Resignado, abrí la puerta del coche.

—Si el profesor Tetrikus te pregunta por qué abandonas las clases, puedes decirle que éstas interfieren en tus tareas escolares —añadió.

—De acuerdo, mamá. Nos veremos dentro de una hora —me despedí.

Cerré la puerta de golpe y me quedé mirando cómo el vehículo se alejaba por el camino de grava.

Di media vuelta y entré.

Mientras caminaba hacia la clase del profesor Tetrikus, mis pasos resonaban por todos los pasillos. Pensé que tal vez me encontraría con el señor Toggle, pero no lo vi. Seguramente estaría en su gigantesco taller, enfrascado en otro de sus increíbles inventos.

Al pasar junto a las aulas, volví a oír el habitual estruendo de muchos pianos sonando a la vez. A través de las ventanillas redondas se veía a los profesores, sonrientes, moviendo las manos y meneando la cabeza al compás de la música que tocaban los alumnos.

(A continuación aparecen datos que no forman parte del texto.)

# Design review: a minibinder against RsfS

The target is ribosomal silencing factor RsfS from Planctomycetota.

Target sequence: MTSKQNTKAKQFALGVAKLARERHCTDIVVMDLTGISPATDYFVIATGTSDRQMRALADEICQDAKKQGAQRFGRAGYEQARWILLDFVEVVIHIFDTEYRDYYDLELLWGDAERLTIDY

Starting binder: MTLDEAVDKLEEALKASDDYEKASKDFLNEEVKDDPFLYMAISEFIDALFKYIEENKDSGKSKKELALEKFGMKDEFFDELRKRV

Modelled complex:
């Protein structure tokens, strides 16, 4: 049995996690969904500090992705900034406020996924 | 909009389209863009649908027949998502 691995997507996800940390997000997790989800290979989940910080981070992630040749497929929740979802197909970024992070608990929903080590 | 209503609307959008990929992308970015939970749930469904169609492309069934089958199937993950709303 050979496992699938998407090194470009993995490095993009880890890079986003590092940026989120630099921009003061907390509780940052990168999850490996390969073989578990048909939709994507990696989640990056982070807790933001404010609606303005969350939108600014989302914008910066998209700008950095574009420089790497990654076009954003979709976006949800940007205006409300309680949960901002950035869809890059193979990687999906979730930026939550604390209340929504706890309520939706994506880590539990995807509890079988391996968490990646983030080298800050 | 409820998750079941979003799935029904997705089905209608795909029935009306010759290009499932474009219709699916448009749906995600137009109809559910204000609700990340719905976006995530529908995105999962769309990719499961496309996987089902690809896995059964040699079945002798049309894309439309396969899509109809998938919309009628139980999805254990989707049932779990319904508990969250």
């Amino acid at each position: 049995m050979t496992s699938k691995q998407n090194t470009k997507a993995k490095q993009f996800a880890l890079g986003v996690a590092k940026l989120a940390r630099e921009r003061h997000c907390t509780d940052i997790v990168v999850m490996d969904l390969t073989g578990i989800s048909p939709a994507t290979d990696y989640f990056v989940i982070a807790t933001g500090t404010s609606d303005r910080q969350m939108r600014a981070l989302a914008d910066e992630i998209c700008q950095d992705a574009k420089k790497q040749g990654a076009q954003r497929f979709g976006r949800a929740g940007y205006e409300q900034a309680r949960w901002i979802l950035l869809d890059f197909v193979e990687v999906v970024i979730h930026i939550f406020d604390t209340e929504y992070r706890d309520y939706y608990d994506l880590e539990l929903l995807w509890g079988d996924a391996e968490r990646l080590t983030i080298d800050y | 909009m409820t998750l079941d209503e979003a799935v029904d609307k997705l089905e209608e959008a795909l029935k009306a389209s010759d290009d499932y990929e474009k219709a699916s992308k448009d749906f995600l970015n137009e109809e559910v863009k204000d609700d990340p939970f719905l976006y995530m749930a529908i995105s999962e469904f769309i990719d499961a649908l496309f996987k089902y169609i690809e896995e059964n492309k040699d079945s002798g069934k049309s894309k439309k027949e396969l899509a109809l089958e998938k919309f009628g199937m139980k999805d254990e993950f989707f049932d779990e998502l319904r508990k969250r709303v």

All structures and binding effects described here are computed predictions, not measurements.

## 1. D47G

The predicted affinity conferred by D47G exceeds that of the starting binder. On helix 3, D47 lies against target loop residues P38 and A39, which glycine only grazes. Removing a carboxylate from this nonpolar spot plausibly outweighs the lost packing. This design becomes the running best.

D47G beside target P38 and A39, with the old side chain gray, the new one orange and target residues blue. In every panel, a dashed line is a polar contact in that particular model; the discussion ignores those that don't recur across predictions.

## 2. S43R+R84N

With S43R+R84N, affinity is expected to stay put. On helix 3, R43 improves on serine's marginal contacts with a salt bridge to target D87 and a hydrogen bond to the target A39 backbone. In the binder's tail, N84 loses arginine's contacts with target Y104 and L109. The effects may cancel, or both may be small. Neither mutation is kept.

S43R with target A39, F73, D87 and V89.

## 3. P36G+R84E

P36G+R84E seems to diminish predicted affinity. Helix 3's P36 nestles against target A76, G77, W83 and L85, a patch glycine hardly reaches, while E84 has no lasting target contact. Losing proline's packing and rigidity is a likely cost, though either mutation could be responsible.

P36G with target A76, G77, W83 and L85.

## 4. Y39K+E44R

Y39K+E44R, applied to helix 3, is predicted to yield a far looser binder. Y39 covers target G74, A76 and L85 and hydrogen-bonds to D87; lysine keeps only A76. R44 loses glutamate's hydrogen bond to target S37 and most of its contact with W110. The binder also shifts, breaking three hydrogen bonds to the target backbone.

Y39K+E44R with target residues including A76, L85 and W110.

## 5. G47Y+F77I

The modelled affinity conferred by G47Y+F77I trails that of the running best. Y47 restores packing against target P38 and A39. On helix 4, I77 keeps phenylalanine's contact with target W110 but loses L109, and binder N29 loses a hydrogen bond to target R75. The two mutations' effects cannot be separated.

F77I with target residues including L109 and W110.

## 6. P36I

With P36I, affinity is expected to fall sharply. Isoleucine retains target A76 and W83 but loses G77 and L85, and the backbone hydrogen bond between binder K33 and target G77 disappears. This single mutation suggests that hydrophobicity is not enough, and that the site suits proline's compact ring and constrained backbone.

Al doblar una esquina e introducirme en otro de aquellos interminables corredores, un extraño pensamiento cruzó mi mente. De repente, me percaté de que durante todo aquel tiempo no había visto a ningún estudiante por los pasillos. Ni tan siquiera uno.

De pronto, una voz interrumpió mis pensamientos:

—¿Cómo estás hoy, Jerry?

Era el profesor Tetrikus. Me esperaba en la puerta del aula, sonriente.

—Bien… —respondí entrando con él.

El profesor llevaba unos pantalones anchos de color gris y unos tirantes de un color rojo chillón sobre una camisa blanca. Parecía que no se hubiera peinado en varias semanas. Me indicó que me sentara en la banqueta.

Me senté e, inquieto, apoyé las manos sobre las piernas. Quería hablar con él antes de empezar la clase.

—Mm…, profesor Tetrikus…

Se acercó a mí.

—Sí, ¿decías? —Me miró con aire interrogante.

—Bueno… Quería decirle… que hoy será mi último día —dije tímidamente—. Mm… He decidido dejar las clases.

Su sonrisa desapareció y me agarró por la muñeca.

—¡No! —exclamó, y añadió con un gruñido amenazador—: Tú no te vas de aquí, Jerry.

—¿Qué? —grité.

Me apretó la muñeca con más fuerza. Empezaba a hacerme daño.

—¿Abandonar las clases? —exclamó—. ¡No con esas manos, pequeño!

Su cara me pareció diabólica.

—¡No puedes dejarlo, Jerry! ¡Necesito tus maravillosas manos!